## THE PROBLEM
Take the entries that follow and return exactly the lines from the one holding "Target sequence (possibly" through the one holding "Computed backbone of", both included. Nothing else is needed.

## Records drawn from a dataset
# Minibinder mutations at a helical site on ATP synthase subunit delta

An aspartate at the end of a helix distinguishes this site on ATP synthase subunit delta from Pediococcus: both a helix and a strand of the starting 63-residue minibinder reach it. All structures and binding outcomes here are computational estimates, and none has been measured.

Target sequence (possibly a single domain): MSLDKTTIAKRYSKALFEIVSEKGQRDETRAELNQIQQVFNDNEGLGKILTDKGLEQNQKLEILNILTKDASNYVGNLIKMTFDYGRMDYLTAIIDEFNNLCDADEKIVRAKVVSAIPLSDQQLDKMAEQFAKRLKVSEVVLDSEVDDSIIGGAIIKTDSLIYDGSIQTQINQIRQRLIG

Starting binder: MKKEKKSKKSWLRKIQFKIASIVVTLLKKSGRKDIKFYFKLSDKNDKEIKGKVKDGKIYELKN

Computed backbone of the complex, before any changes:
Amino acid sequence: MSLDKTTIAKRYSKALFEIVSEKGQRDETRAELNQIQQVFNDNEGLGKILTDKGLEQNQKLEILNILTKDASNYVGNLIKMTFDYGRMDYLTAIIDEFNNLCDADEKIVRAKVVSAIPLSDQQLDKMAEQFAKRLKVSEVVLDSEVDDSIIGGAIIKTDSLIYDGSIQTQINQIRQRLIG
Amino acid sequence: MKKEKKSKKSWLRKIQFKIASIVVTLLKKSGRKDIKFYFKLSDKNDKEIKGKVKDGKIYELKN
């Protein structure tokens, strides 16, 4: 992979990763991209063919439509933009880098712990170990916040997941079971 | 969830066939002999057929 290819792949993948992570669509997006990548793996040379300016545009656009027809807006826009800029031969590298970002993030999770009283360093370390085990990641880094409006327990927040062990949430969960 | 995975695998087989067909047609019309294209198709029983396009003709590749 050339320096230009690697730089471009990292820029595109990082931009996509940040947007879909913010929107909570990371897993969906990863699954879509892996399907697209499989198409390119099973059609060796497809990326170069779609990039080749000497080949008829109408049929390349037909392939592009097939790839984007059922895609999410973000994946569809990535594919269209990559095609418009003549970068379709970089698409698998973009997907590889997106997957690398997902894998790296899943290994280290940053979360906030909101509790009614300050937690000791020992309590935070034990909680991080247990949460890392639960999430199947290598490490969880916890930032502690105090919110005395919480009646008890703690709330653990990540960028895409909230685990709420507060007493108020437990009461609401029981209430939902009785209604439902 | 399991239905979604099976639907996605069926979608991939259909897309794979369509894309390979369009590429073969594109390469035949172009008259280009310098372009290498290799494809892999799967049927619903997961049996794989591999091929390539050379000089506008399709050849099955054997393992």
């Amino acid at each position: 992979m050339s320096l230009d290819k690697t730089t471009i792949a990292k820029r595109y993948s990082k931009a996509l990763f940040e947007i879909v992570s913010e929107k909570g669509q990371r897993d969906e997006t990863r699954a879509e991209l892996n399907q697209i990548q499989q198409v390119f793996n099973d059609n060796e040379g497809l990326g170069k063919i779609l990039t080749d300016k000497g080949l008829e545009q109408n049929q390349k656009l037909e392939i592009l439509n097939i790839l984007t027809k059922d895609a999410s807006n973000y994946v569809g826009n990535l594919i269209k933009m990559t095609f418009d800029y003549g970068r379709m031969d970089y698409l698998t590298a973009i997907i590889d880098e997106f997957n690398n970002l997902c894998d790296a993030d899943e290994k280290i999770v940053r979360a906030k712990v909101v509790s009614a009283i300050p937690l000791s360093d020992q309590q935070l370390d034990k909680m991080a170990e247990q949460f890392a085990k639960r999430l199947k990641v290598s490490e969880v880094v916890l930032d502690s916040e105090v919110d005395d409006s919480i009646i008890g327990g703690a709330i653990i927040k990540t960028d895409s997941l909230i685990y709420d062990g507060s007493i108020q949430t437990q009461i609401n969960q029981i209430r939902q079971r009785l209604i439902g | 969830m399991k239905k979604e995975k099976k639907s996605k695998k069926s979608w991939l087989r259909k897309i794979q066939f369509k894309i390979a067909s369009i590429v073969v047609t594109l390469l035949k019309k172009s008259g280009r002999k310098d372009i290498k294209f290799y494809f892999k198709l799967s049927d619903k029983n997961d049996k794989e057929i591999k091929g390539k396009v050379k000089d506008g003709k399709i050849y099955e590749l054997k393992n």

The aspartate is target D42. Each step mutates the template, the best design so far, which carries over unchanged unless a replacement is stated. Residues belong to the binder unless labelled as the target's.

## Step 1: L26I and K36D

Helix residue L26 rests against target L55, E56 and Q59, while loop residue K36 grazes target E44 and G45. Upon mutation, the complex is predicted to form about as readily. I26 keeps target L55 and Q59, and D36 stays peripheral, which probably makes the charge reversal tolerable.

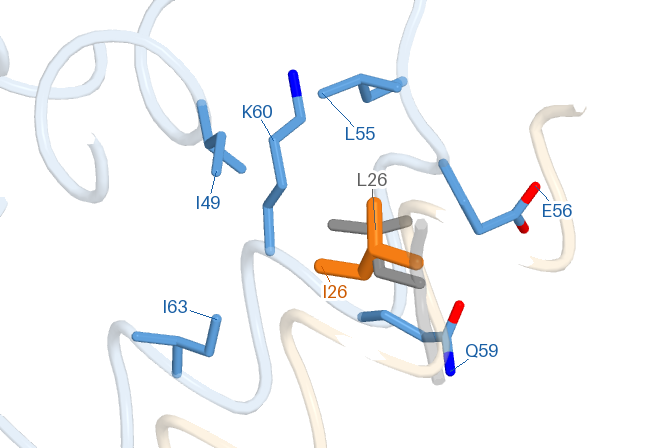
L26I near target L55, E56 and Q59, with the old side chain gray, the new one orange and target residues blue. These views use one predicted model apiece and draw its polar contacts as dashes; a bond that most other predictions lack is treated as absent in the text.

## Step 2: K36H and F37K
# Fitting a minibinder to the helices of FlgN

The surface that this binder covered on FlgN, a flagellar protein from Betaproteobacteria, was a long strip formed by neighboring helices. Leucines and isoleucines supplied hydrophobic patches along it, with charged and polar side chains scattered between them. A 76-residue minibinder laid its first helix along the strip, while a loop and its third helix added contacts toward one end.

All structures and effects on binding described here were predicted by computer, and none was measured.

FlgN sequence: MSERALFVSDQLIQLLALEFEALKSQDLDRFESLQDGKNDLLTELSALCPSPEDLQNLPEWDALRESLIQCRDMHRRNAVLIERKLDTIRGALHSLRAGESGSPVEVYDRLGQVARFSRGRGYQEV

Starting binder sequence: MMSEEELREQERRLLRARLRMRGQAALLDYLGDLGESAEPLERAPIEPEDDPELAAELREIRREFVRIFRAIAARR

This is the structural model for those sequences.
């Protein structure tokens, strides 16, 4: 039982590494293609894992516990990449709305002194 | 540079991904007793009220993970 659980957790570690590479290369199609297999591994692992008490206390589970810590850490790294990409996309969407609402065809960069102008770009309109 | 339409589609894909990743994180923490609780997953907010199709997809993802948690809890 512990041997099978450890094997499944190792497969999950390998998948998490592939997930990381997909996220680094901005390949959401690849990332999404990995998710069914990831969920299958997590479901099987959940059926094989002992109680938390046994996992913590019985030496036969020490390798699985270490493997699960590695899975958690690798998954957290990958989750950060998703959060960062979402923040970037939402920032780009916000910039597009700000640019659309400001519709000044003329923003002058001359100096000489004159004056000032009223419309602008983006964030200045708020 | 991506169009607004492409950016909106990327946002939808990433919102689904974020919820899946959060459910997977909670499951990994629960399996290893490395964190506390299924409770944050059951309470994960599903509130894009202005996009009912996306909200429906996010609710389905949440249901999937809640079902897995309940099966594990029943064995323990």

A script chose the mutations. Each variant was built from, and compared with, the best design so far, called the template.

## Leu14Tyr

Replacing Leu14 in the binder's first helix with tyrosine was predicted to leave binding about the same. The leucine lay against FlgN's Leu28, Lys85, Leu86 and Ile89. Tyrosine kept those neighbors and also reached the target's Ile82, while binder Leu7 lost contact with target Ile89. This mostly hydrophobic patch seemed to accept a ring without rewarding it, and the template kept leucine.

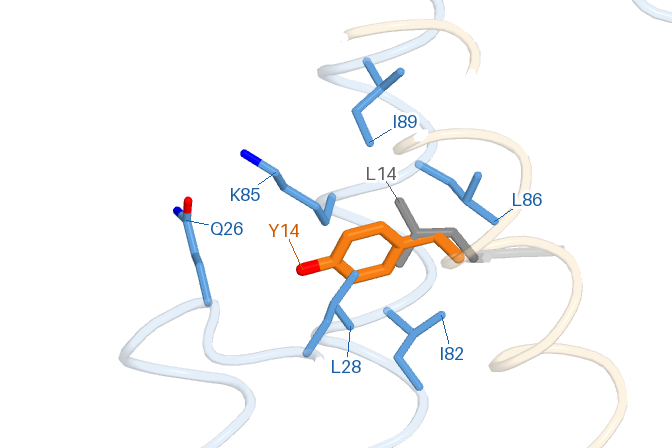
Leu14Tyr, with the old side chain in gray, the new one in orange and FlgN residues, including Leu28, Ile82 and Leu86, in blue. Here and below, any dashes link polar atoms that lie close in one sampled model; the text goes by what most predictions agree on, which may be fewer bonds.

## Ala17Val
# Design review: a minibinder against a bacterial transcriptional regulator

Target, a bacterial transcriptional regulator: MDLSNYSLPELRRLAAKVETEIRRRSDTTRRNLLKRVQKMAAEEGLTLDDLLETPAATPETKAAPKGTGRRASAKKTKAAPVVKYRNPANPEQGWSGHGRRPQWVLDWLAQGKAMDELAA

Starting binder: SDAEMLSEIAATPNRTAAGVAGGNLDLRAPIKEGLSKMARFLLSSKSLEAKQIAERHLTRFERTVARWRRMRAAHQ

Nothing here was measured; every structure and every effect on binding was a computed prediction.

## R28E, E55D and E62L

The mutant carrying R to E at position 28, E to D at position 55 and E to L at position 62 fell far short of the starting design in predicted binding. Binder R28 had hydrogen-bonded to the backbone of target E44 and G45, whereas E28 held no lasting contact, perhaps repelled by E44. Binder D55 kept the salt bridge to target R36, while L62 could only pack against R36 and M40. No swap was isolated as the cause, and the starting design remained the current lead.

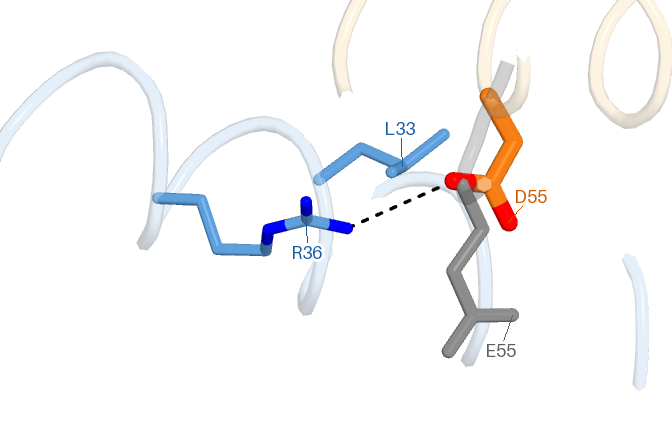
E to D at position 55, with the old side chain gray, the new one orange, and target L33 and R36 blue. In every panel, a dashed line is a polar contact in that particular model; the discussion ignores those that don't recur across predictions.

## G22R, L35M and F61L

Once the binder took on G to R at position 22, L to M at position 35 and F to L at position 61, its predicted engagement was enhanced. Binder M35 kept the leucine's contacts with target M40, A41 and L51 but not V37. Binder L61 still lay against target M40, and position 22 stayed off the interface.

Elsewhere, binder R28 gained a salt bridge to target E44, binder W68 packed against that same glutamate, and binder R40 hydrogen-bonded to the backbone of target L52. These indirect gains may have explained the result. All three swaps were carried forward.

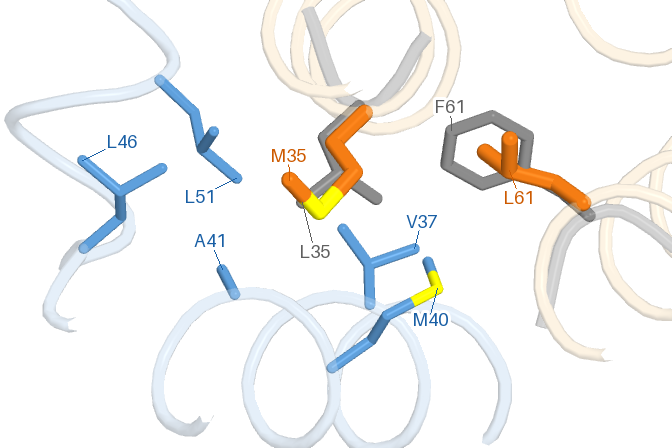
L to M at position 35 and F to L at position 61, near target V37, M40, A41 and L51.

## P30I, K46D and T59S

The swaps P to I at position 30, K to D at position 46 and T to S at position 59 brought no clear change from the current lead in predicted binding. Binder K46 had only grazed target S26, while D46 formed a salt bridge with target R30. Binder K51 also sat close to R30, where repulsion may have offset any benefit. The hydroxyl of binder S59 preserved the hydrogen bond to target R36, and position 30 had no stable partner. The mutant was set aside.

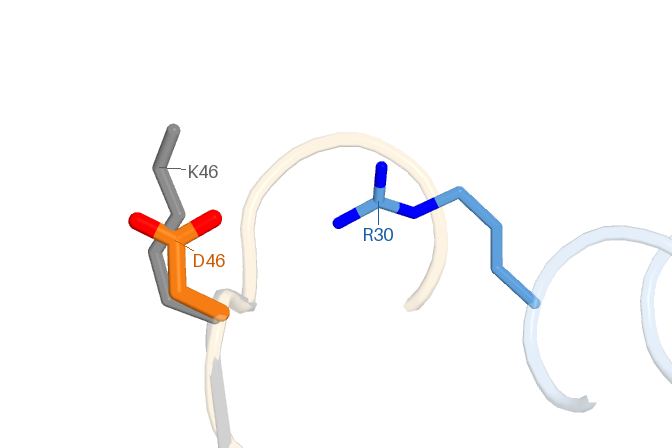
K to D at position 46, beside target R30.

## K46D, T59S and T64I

## PROBLEM SOLUTION
Target sequence (possibly a single domain): MSLDKTTIAKRYSKALFEIVSEKGQRDETRAELNQIQQVFNDNEGLGKILTDKGLEQNQKLEILNILTKDASNYVGNLIKMTFDYGRMDYLTAIIDEFNNLCDADEKIVRAKVVSAIPLSDQQLDKMAEQFAKRLKVSEVVLDSEVDDSIIGGAIIKTDSLIYDGSIQTQINQIRQRLIG

Starting binder: MKKEKKSKKSWLRKIQFKIASIVVTLLKKSGRKDIKFYFKLSDKNDKEIKGKVKDGKIYELKN

Computed backbone of the complex, before any changes:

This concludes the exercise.